E o mar foi incendiado com vitórias
O povo negro, índio, caboclo, sertanejo
Chamou para si a luta nas ruas
Onde se fez vitorioso e obrigou
A fuga dos portugueses que pensaram
Tomar Itaparica outra vez
Depois e a terem desdenhado
O plano era abastecer homens e naus
E rumar fortalecidos sobre o recôncavo
Onde esperavam manter a opressão
Mas na fazenda trinta e sete Maria Felipa
Costumava ficar bem lá no alto
Vigiando os barcos que chegavam
E à noite em romaria pela praia
Com seu grupo de mulheres guerreiras
Invadia os navios com suas tochas
Para atear fogo no mar de Kirimurê
Essa é a história da coragem
e da força de uma princesa negra
Uma mulher guerreira vitoriosa
Uma linda princesa negra Iabá baiana
Heroína das lutas da independência
Impôs ao invasores cruel derrota
Seus navios incendiados e afundados
Como os corpos negros jogados ao mar
Pela força da cobiça e da usura
Agora ardiam os navios da exploração
E o povo triunfante inicia sua marcha
Desde Santo Amaro, Cachoeira, Pirajá
Onde o corneteiro ao invés de recuar
Tocou "avançar cavalaria degolando"
Estava consolidada a independência do Brasil
A força do grito tornou necessária a luta
O povo é o responsável pela vitória
do Brasil em terra de todos nós
"Cresce, oh filho de minha´alma
Para a pátria defender
O Brasil já tem jurado
Independência ou morrer"
Terra da princesa africana Maria Felipa
A guerreira que tocou fogo nos navios
Para garantir a independência do país
E contribuir decisivamente
Na luta pela liberdade do seu povo
Geraldo Maia
Poeta na Praça
Contribuem:
Hino ao "Dois de Julho"
Ladislau dos Santos Titara
José dos Santos Barreto
E uma canção de domínio público
...........
Geraldo Maia Santos - Nasceu em Itabuna (Ba), no dia sete de
outubro de 1951. Começou a escrever aos seis anos e ainda se considera um
aprendiz repetente da escrita numa sociedade ágrafa com forte ascendência oral.

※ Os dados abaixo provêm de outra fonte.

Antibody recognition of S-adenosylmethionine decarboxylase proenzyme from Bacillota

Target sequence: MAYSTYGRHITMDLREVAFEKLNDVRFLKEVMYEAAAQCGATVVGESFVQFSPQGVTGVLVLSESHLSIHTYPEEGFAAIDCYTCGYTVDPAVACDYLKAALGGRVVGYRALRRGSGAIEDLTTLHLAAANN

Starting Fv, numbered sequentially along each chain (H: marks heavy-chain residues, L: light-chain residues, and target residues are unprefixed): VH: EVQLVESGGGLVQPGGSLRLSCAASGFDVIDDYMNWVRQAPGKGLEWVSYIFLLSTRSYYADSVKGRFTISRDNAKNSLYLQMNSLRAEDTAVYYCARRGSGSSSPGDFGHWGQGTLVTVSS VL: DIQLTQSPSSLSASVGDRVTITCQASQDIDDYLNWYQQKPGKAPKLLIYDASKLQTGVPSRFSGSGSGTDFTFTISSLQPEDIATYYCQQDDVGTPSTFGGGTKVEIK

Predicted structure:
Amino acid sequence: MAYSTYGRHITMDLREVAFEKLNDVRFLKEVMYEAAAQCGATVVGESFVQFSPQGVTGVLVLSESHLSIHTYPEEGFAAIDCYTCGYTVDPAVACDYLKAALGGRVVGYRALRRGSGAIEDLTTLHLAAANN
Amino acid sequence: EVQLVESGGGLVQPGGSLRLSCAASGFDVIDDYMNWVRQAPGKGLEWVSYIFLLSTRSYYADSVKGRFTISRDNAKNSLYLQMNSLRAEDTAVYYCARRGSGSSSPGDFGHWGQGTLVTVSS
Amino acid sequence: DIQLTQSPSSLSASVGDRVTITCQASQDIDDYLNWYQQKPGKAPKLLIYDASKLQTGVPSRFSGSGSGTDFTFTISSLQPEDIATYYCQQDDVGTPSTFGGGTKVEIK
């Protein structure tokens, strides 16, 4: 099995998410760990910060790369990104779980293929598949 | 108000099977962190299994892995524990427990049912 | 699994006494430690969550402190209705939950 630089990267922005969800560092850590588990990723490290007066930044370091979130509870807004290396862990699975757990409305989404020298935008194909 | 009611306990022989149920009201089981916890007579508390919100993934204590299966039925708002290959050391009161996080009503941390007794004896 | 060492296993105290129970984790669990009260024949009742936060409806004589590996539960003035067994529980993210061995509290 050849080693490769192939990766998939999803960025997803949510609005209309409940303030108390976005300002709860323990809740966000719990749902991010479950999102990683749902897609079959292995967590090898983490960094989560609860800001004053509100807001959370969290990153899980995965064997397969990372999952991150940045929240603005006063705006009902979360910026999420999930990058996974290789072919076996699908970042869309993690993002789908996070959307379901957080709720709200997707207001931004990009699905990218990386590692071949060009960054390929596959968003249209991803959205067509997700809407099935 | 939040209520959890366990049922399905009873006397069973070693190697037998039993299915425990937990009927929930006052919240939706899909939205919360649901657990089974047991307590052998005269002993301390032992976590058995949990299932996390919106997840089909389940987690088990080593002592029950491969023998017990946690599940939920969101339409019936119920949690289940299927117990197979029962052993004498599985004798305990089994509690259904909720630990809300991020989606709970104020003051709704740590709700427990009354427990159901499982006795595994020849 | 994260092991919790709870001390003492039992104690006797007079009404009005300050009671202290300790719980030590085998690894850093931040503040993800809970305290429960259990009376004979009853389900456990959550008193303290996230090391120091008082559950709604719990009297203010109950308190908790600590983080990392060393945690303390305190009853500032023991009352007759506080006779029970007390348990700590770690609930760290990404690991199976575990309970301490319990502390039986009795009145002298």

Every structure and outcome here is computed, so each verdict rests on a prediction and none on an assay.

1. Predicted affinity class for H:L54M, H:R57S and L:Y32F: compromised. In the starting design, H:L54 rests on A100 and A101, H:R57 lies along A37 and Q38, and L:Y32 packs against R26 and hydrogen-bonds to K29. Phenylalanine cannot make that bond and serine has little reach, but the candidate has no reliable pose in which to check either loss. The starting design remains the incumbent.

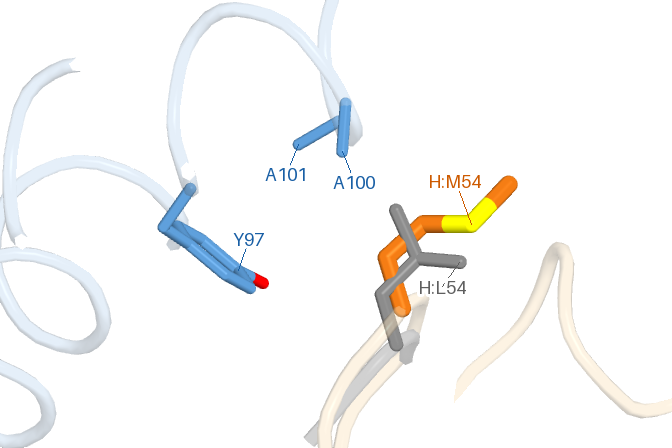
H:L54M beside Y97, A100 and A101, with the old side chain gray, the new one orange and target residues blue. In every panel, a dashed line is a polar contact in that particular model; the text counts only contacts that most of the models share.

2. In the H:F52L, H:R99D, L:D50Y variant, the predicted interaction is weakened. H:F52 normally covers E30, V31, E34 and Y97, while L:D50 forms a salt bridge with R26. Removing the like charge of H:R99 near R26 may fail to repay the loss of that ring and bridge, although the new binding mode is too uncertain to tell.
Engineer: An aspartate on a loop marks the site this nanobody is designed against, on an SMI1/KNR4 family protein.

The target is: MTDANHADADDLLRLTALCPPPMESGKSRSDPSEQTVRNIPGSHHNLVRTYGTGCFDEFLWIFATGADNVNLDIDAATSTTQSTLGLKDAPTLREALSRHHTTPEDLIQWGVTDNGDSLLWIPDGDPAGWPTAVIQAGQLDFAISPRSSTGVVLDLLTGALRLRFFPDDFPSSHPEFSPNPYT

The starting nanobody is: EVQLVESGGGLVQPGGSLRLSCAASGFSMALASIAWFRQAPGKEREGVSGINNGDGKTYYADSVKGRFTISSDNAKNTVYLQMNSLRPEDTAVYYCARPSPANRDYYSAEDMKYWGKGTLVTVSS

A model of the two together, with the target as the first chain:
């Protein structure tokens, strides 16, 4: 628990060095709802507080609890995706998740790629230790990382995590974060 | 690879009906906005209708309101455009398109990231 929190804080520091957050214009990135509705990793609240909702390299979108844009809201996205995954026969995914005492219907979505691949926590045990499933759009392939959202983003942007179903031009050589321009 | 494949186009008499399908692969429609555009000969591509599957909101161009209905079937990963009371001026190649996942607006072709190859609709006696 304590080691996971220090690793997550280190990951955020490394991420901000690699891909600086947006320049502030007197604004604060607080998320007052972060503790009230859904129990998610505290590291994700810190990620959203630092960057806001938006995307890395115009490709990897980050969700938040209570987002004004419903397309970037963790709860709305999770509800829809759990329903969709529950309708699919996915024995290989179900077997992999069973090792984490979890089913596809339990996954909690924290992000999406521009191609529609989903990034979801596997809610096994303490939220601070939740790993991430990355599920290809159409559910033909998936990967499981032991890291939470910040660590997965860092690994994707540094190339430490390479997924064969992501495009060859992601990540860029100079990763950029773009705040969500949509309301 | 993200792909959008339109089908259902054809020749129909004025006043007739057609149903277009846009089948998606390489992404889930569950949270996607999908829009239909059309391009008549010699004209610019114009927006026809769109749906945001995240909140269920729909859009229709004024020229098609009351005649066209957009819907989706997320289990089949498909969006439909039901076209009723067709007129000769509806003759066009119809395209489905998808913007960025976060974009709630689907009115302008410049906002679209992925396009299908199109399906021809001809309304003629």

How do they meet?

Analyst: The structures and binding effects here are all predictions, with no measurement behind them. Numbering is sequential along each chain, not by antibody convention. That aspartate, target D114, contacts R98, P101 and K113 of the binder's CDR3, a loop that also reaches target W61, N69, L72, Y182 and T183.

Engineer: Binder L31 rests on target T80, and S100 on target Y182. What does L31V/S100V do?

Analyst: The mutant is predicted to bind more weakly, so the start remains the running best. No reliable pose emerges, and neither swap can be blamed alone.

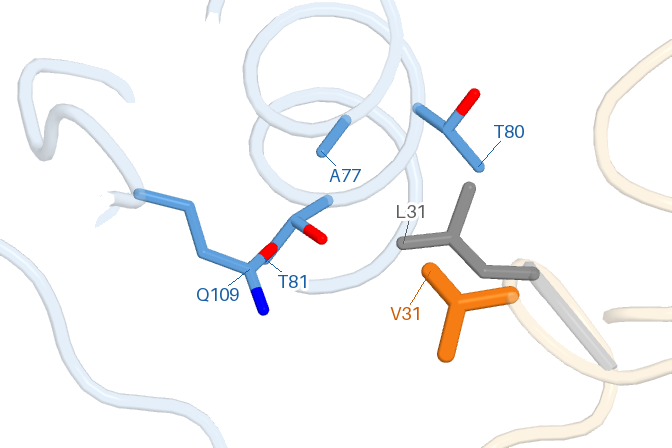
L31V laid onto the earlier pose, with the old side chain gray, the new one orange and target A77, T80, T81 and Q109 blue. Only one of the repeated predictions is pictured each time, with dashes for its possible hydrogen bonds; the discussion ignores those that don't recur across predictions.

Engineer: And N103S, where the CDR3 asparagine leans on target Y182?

Tem nove livros publicados, seis de poesia Triste Cantiga de Alguma Terra (esgotado)
é seu livro de estréia, em 1978, Kanto de Rua (esgotado) (1986), Em
Cantar a Mulher (esgotado) (1996), Sangue e palavra (1998), O
chão do meu destino (2000), ÁGUA (2004) (esgotado) e dois de
ficção Atol ou o mar que se perdeu de amor por um farol (esgotado)
(1991) e PUNHAL, prosa de cangaceiro (esgotado) (1992). Todos os
livros editados de forma independente, exceto Sangue e Palavra, editado pelo
Selo Bahia. E um de cordel: "CORDEL DO MENSALÃO".